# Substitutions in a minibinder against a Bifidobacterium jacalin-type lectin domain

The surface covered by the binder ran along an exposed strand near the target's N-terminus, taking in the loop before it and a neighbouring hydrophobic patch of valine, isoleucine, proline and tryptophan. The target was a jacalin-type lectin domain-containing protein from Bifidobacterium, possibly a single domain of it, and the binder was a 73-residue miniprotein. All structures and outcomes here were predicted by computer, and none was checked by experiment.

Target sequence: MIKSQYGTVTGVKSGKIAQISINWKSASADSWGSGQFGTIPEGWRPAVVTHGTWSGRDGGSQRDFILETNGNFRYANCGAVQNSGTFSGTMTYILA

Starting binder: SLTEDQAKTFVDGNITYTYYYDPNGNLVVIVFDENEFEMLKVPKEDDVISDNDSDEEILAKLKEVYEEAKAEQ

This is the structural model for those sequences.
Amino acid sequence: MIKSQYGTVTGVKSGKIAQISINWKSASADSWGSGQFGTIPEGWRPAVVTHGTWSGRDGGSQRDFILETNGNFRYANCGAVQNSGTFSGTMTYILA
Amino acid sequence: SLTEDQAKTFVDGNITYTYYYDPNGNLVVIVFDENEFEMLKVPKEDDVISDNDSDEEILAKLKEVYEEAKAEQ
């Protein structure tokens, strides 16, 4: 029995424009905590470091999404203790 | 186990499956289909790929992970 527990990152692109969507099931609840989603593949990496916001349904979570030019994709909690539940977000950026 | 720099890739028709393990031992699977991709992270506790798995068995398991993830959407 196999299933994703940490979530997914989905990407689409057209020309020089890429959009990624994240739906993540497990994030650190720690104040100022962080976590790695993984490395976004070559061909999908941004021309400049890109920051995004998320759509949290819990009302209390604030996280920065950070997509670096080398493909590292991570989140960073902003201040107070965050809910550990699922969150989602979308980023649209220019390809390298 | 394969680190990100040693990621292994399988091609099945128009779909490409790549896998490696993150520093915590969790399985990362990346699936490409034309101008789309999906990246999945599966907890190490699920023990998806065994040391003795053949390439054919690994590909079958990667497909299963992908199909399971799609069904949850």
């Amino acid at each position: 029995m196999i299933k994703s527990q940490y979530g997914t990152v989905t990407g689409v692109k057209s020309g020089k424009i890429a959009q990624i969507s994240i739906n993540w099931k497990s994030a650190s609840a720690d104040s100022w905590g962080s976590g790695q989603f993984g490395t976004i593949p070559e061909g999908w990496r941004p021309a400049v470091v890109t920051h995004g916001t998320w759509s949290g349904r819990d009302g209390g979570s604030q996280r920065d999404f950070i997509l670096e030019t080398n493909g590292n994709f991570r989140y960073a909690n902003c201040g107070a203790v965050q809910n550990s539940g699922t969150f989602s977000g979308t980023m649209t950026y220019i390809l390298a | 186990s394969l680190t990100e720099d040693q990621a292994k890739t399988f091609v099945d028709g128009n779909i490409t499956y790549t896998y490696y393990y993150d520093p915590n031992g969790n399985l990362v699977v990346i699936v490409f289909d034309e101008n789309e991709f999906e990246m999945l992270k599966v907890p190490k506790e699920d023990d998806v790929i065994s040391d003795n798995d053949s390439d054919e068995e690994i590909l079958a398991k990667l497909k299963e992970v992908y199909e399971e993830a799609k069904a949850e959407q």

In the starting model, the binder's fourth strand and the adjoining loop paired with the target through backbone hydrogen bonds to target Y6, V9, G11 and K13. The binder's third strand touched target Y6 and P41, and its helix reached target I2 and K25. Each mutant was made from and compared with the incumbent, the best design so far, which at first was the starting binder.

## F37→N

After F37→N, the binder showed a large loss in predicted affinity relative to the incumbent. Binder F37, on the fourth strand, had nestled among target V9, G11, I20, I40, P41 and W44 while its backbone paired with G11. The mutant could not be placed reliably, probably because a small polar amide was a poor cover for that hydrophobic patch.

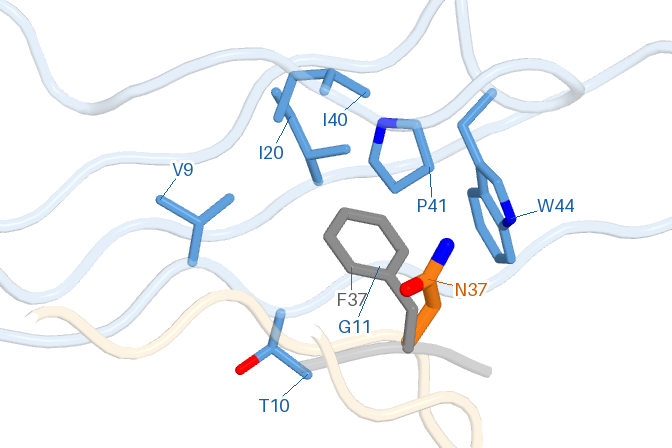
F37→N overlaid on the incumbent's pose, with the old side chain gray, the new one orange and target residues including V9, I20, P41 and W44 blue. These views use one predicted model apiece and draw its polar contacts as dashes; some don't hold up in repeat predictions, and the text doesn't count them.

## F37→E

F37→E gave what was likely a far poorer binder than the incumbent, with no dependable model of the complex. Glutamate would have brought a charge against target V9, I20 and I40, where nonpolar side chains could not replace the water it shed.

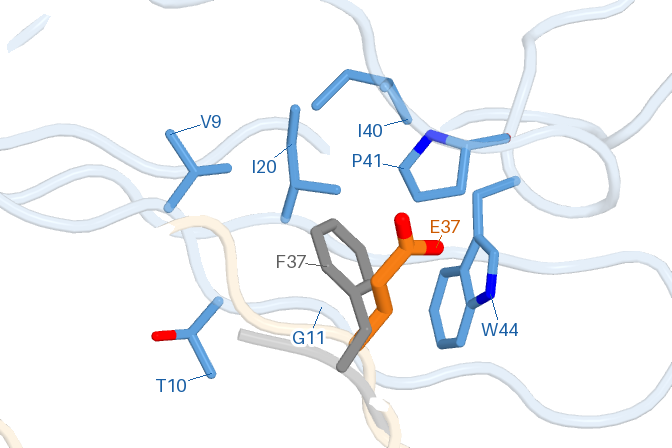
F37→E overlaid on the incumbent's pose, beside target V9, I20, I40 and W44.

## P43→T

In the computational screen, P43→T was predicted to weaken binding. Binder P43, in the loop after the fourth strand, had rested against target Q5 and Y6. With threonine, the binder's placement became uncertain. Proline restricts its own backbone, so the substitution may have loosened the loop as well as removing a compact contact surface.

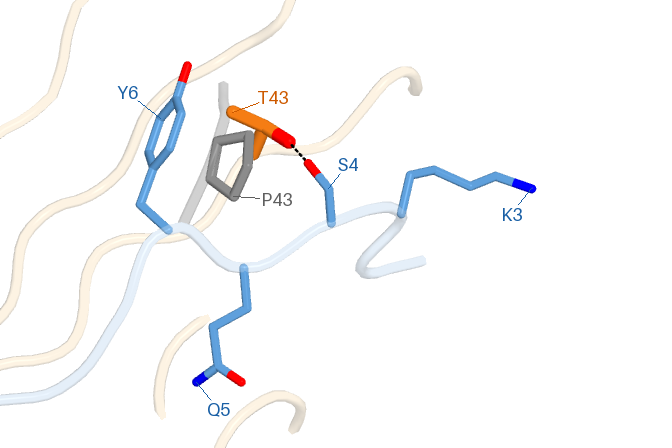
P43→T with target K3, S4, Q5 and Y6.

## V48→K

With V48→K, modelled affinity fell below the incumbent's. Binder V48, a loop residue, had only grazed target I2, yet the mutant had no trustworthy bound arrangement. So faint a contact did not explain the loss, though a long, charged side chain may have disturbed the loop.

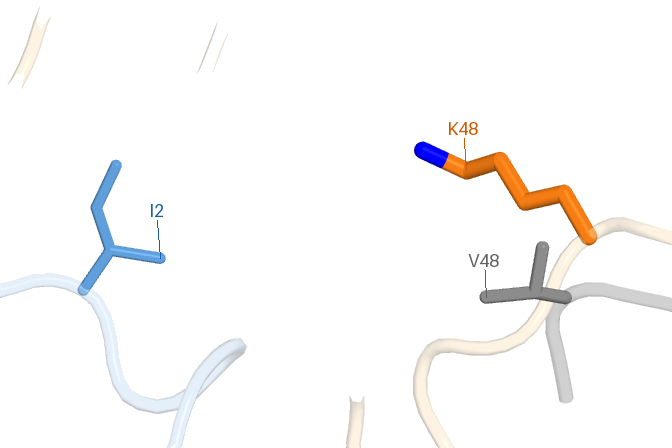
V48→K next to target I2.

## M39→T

.....

What to work on: What is needed is a word-for-word copy of the records above, from the first line through the line that contains "The surface covered".

Output below:
# Substitutions in a minibinder against a Bifidobacterium jacalin-type lectin domain

The surface covered by the binder ran along an exposed strand near the target's N-terminus, taking in the loop before it and a neighbouring hydrophobic patch of valine, isoleucine, proline and tryptophan. The target was a jacalin-type lectin domain-containing protein from Bifidobacterium, possibly a single domain of it, and the binder was a 73-residue miniprotein. All structures and outcomes here were predicted by computer, and none was checked by experiment.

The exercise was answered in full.